Last night, 想像力 saved my life.

人生で最良のドラマとなったDr.ハウスを見続けるのに最大の障壁となったのが、FOX Channelで挟み込まれるCMだった。全177話を見終わるまでの数年間、そのCMのせいで私はメンタル的に酷く追い込まれた。たかがテレビCMと思われるだろうが、自死の原因にすら十分になりえるしろものだ。シーズン8でハウスが完結したとき、まず思ったのは「命拾いした。もうあのCM見なくて済む…」だった。

件のCMというのは隠すまでもない、チューリッヒの自動車保険だ。まずはご覧いただこう。ちゃんと全部見るんですよ。

どうだこれ。私がとうに諦めたものばかりが映っている。むしろ諦めたものしか映っていない。1)ちゃんとした会社でちゃんと働いてそうな、2)ホワイトカラーの中年男性。3)一軒家と思しき調度と室内には、4)美形の妻と、5)愛らしい娘。6)美形の妻は2人目をご懐妊。7)自家用車で、8)タイドアップして、9)出かけるは娘の習い事であるバレエの発表会だ。10)オペレーターまで美形。なんなんだろうこのしんどさは。


人の世の幸せは、誰かと比べてどうだからこう、といった相対的なものではない。幸せの形はユニークなのだ。そもそも私はエスタブリッシュメントな幸せなど欲していないのだ。——そういった呪文でこれまで、私は何かをごまかし、やり過ごし、打ち寄せる死にたさから自分を守ってきた。
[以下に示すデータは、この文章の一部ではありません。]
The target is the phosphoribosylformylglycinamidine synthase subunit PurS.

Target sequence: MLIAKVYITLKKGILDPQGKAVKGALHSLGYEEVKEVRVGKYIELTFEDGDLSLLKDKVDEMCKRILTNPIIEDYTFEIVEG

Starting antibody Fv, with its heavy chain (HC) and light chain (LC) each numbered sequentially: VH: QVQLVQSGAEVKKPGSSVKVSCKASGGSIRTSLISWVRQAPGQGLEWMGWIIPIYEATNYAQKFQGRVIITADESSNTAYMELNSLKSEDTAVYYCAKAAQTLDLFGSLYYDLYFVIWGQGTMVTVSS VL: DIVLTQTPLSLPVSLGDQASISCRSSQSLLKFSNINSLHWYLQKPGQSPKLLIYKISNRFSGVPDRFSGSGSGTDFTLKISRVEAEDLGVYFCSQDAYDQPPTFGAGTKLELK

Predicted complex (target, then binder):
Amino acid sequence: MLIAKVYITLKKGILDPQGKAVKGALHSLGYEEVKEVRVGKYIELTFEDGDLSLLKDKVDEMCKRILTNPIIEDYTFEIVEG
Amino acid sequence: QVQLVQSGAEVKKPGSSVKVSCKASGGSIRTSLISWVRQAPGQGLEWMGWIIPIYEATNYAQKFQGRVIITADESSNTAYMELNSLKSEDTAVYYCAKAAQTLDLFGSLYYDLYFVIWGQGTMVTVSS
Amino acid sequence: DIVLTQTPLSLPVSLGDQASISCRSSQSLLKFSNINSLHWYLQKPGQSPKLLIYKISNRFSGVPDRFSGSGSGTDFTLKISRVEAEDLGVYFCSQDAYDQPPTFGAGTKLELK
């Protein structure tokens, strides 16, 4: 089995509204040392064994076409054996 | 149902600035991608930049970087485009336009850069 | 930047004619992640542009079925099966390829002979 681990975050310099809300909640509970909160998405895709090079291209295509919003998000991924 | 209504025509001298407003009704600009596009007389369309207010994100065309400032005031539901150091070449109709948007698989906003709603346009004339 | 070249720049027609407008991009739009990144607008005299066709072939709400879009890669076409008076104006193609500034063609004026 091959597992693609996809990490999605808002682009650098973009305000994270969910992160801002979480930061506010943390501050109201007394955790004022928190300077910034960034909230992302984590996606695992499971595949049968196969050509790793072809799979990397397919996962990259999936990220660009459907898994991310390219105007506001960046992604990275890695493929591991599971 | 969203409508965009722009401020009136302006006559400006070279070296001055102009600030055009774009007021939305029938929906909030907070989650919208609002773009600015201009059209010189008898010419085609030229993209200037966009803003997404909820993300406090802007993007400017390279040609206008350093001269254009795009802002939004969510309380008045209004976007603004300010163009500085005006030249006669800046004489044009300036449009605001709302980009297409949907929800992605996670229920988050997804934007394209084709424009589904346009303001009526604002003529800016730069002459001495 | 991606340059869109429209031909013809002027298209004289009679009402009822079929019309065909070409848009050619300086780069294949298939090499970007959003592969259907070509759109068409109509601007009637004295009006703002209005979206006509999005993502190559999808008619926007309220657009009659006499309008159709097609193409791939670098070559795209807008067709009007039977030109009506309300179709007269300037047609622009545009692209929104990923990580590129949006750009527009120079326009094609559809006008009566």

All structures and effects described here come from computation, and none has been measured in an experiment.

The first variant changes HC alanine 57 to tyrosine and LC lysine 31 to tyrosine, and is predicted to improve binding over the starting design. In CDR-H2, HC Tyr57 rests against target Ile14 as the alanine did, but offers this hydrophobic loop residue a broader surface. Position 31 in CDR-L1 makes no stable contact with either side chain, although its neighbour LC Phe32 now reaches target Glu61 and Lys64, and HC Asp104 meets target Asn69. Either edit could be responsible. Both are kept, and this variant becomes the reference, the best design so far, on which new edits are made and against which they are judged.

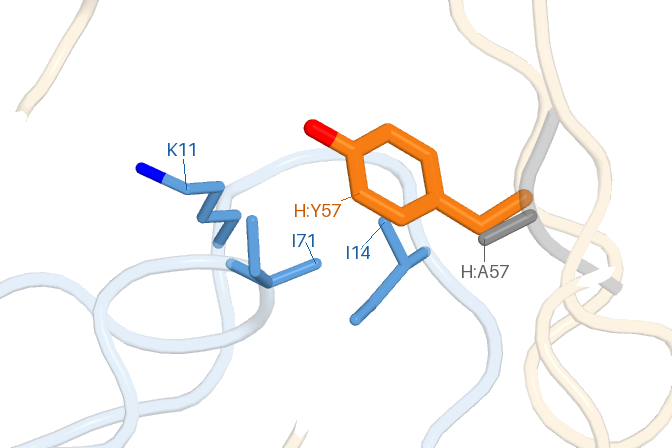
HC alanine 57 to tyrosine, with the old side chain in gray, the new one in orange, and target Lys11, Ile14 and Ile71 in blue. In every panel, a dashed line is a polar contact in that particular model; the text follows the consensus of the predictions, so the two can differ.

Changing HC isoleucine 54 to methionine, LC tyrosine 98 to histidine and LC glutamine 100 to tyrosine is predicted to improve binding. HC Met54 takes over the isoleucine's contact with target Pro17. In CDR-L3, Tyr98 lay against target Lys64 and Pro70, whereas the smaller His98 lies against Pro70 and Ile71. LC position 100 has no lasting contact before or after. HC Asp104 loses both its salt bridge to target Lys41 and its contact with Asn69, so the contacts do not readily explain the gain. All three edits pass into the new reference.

自分の人生が上々であると言い聞かせてきた。

実際のところ、なかなか悪かないくらいには本気で思っておるんじゃよ? 仕事にも遊びにも友人にも恋愛にも芸術にも犬にも恵まれ、たいへんにおもしろおかしくこの歳まで過ごしてきた。なにより、何を見ても聞いても面白いと受容できる素地というか、教養みたいなのに恵まれた。

最近の私は、映画を見ても本を読んでも面白いけどそういう作られたものじゃなくて、住宅街を歩いていても空を見上げても風が吹いても、もはやアホみたいに面白い。それは例えば建築様式とか地形とか郷土史とか庭木の植生とかっていうデータベースと、それらを連結させて何らかの像を結ぶアナロジカルな力みたいのがだいぶ備わってきたせいだと思う。その面白さは年々増す一方だ。
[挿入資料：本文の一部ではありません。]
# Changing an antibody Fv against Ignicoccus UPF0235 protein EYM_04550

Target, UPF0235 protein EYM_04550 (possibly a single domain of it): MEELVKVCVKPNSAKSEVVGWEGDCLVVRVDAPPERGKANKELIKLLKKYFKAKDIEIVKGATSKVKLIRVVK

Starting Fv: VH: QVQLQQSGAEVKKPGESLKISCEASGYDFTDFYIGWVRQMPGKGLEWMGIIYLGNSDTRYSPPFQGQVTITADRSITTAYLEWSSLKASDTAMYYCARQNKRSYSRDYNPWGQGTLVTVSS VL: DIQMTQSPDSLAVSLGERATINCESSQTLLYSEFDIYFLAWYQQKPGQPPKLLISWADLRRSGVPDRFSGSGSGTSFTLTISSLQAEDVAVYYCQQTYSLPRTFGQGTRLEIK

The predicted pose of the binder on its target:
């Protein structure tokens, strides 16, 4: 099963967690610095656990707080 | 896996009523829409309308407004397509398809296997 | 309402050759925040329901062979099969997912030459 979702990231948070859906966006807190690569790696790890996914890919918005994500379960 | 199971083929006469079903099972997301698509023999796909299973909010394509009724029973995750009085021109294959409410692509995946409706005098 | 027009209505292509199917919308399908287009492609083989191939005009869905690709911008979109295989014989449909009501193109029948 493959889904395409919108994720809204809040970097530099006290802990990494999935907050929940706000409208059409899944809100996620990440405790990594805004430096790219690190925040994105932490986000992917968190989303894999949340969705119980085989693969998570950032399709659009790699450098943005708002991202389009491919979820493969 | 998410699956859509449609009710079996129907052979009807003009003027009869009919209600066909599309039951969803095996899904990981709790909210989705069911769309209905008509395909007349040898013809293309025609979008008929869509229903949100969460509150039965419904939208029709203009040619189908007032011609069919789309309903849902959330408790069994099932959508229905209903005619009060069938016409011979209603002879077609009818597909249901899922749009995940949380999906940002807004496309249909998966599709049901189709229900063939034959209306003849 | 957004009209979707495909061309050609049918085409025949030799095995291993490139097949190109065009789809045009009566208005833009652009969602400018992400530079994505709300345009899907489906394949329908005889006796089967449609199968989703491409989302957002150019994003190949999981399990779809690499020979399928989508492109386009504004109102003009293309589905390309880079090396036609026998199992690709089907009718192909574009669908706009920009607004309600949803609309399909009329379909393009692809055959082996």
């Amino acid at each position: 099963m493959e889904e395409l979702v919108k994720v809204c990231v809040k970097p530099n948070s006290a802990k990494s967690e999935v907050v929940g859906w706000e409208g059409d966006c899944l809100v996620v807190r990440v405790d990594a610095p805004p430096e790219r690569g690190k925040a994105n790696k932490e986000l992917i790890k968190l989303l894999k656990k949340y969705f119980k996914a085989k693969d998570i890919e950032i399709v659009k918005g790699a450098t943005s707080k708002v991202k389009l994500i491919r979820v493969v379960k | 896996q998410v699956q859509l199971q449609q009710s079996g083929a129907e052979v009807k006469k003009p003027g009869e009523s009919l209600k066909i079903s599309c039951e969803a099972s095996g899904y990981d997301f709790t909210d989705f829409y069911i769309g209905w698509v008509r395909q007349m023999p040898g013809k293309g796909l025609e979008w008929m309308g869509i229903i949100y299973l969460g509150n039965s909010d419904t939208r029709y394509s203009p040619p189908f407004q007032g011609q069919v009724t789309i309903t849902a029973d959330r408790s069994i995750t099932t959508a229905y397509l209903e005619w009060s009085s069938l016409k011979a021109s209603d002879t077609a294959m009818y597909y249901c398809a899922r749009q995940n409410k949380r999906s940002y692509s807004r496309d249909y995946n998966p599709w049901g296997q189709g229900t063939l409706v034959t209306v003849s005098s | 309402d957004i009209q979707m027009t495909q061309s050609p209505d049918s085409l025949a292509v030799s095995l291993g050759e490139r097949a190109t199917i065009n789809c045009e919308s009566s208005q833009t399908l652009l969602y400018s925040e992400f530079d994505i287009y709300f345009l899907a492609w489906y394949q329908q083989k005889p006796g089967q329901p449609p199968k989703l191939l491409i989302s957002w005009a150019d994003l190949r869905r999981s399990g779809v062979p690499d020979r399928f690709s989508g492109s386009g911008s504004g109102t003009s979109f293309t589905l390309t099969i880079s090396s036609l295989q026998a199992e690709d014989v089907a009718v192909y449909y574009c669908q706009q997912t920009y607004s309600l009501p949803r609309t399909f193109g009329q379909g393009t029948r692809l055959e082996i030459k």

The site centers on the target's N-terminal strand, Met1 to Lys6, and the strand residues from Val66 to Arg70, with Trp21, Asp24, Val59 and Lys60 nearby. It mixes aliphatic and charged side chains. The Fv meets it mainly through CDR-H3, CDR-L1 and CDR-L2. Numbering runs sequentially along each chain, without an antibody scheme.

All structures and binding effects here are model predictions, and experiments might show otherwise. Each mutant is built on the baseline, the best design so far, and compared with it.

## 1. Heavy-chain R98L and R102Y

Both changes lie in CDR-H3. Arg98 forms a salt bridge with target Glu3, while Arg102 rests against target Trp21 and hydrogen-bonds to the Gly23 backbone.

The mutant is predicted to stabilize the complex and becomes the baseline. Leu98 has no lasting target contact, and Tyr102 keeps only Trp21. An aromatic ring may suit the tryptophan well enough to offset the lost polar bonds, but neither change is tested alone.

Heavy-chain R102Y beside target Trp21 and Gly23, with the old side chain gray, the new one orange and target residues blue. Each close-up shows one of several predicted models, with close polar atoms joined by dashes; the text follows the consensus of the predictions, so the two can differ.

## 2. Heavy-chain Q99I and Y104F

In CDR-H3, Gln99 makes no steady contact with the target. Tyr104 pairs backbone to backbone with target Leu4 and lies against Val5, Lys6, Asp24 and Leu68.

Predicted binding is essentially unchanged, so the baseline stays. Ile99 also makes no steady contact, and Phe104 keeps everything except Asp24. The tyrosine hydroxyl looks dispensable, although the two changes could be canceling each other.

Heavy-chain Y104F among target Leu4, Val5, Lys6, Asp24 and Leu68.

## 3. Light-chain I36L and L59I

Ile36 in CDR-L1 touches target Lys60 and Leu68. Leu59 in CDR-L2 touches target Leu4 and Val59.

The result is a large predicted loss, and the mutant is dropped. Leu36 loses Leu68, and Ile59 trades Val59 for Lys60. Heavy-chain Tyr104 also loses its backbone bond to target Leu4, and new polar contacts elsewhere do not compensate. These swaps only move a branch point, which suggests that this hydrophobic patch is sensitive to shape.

じゃけどね、やっぱり、グラつく。ああいうオーセンティックな幸せ像みたいの、ひとつも持ってないからね。就活はひとつも通らなかったし、朝も起きれないまま、ビーサン短パンで工場勤務だ(とある新聞社の内部資料にナタリーが「ニュース工場」と書かれていた。笑った。そりゃ君ら貴族から見たら工員だろう)。妻子もなくフラフラと暮らしてきたもんだから、わがまま放題が染み付いて抜けない。

あと2ヶ月で40になる。統計的に考えれば結婚相手なぞおるまい。そうして思い浮かぶのは、銀扇閣かどこかのドヤの固い布団で独り身体を丸め、寒さと腰痛をこらえている65歳の自分の姿だ。その姿が、15分ごとに想起されてしまうのだ。あの自分とは真逆の人生が映ったCMが流れるたびに。
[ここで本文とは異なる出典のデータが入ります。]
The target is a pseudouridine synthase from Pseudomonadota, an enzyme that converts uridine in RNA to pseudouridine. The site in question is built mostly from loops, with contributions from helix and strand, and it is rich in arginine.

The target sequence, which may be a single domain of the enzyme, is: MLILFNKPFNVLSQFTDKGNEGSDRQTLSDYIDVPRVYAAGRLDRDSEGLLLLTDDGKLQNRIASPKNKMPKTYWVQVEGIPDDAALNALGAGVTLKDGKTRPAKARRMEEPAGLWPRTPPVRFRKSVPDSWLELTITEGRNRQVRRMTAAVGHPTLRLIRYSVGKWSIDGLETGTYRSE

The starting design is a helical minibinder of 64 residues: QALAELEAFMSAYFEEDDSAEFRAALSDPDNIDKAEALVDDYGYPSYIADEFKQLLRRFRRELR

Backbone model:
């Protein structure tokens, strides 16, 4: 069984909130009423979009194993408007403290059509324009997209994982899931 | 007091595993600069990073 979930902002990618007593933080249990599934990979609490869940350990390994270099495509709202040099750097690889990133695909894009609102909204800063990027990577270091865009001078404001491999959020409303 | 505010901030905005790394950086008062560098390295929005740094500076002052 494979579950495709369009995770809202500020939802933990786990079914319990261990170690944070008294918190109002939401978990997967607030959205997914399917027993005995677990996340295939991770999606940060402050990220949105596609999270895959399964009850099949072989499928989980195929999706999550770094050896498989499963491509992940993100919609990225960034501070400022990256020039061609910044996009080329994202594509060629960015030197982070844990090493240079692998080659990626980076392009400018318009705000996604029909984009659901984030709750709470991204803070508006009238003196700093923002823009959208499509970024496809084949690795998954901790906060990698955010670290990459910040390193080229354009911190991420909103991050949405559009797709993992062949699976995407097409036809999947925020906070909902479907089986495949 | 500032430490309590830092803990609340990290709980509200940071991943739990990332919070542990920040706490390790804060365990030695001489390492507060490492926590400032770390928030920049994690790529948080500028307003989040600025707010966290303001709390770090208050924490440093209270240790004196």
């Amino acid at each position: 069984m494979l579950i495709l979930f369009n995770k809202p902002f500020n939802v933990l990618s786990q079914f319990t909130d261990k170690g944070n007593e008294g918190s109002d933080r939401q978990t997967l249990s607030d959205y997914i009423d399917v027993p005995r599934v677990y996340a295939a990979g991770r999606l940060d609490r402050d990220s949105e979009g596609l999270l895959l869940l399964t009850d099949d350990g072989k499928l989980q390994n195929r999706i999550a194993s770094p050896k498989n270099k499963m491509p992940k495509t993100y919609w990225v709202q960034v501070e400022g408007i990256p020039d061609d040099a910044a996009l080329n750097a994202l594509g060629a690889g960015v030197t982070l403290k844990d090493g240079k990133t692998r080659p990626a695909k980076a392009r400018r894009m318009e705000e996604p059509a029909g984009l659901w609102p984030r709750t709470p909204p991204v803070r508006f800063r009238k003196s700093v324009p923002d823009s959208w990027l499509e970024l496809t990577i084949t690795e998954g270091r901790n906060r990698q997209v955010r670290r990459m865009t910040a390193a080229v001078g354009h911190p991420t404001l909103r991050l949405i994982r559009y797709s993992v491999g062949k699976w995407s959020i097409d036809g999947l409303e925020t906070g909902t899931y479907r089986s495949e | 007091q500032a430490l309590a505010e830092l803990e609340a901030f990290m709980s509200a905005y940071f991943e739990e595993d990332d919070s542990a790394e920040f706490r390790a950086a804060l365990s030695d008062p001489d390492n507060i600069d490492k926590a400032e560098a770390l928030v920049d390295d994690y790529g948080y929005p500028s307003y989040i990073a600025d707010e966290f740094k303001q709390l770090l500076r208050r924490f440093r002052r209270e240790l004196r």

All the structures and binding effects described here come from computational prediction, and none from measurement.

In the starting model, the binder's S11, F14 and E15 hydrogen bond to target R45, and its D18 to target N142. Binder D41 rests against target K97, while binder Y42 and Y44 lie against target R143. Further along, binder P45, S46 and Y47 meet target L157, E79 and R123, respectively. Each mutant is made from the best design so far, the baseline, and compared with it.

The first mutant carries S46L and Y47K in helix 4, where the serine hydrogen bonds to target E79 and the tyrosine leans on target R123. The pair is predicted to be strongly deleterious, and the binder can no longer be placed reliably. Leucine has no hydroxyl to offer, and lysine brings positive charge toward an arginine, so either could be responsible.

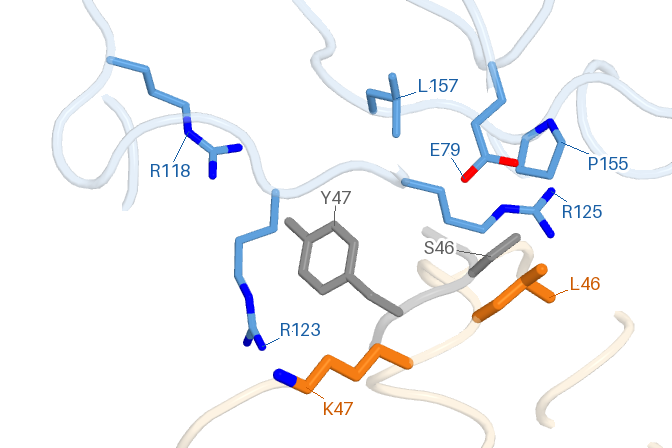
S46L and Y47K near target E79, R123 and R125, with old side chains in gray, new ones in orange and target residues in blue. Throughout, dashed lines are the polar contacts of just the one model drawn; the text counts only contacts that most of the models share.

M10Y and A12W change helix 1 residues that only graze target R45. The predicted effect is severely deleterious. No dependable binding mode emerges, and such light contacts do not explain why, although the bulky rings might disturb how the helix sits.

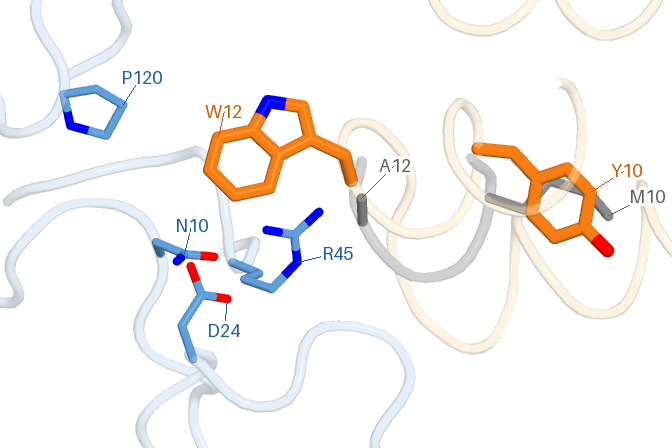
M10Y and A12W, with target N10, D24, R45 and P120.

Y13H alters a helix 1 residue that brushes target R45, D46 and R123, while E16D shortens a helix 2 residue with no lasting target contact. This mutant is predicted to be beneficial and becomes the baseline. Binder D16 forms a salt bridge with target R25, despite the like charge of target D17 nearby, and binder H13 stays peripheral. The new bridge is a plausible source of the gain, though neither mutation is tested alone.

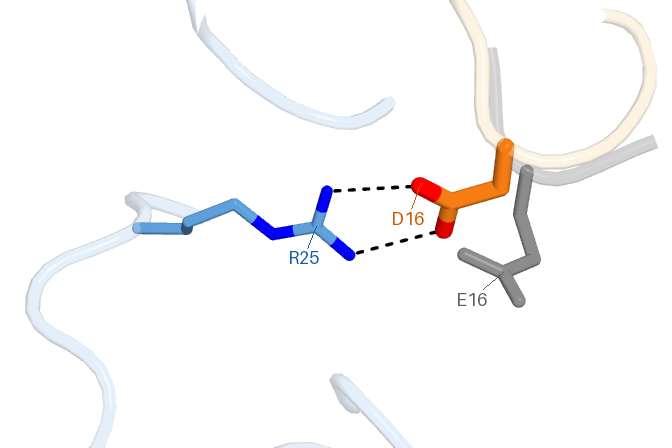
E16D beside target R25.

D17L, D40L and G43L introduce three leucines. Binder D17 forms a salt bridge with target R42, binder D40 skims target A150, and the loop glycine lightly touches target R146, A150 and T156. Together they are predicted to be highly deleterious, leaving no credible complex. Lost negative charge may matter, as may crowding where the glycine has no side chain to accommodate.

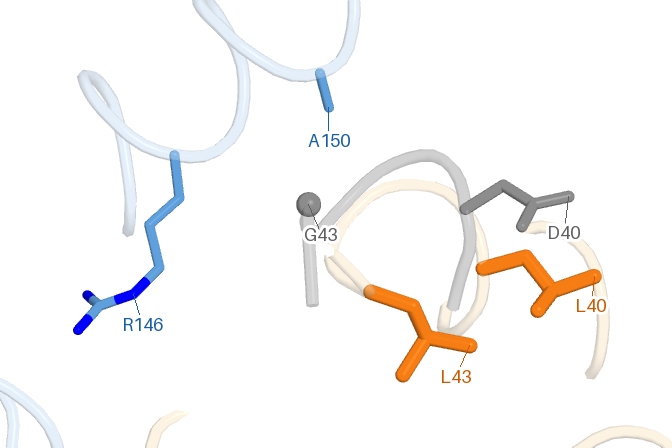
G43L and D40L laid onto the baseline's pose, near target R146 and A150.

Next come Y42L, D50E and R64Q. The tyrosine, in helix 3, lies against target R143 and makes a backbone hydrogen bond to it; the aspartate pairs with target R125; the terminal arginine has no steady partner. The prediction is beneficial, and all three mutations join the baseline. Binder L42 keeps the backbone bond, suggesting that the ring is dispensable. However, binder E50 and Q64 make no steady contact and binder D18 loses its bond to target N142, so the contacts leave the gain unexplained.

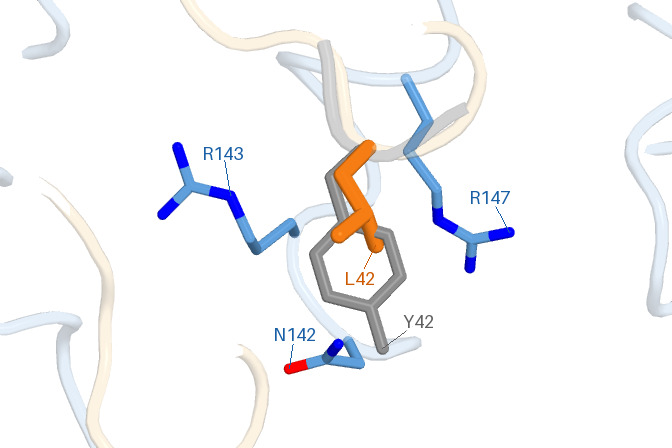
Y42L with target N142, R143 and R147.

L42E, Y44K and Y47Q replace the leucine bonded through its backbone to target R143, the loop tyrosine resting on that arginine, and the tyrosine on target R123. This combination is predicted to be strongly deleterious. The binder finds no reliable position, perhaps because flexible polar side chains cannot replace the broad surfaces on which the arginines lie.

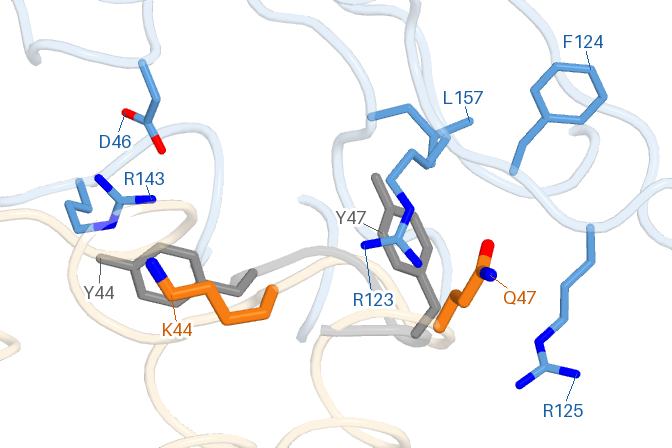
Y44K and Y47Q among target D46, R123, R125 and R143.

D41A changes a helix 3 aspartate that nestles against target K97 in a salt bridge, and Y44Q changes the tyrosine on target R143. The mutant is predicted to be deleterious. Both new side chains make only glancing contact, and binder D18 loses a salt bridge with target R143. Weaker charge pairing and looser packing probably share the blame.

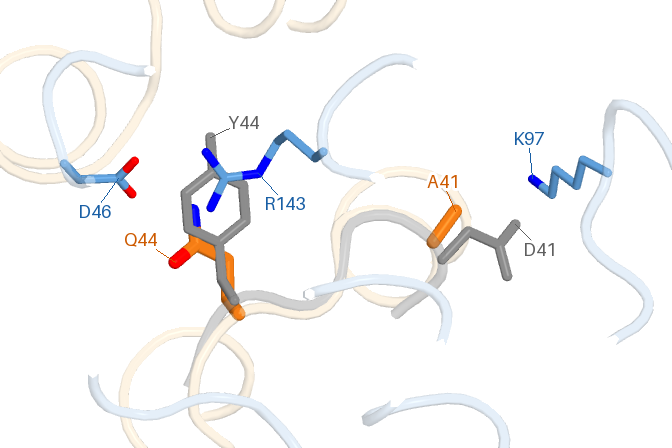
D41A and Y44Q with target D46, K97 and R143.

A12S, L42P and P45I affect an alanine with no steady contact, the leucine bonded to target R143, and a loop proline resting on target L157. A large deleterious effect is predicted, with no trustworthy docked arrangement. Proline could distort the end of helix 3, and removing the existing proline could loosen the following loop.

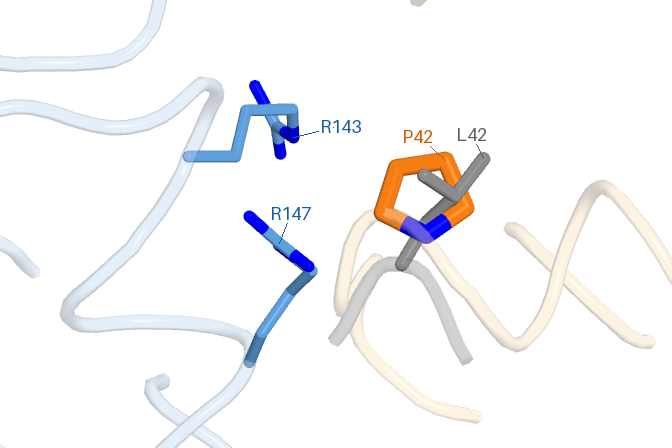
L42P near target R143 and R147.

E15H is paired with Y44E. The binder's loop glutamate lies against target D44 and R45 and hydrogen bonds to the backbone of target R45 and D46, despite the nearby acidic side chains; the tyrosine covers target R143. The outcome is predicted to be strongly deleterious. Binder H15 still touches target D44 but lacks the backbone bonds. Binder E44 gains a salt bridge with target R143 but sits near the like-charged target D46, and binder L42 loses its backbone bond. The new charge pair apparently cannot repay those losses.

なんでこんな目に遭わなきゃならないんだろう。ただハウスとウィルソンのイチャコラが見たかっただけなのに……。ただひとつ言えるのは、チューリッヒってずっとこの松木里菜さんというタレントさんを起用し続けているんだけど、これの前の前くらいのバージョンはドライブデート風で、妙に扇情的だったのを私は記憶している。

時系列を入れ替えて、これをさっきの地獄CMのつづきだと設定してみよう。

つまりこういうストーリーだ。さっきの田中様がロードトラブル解決のお礼をオペレーターに私信したところ、携帯番号つきの返信が届き、なんやかやあって不倫関係に発展、嫁を裏切りデート中(↑)。たぶんこのあと浮気バレからの離婚調停、面会交流権をめぐっての消耗戦、松木さんは若者と結婚、とお決まりのパターンだ。

するとどうだろう、一般に幸せとされているアイテムやステイタスをたらふく手に入れた田中様も、その実存はうつろで私と大差ない欠損感情の奴隷なのだ、という実感を得るに至り、しんどい感情に着地すべき落としどころがもたらされた。こうして私は、俗悪な想像力に存分に発揮することで、なんとか死の危機を乗り越えることに成功した(白目)。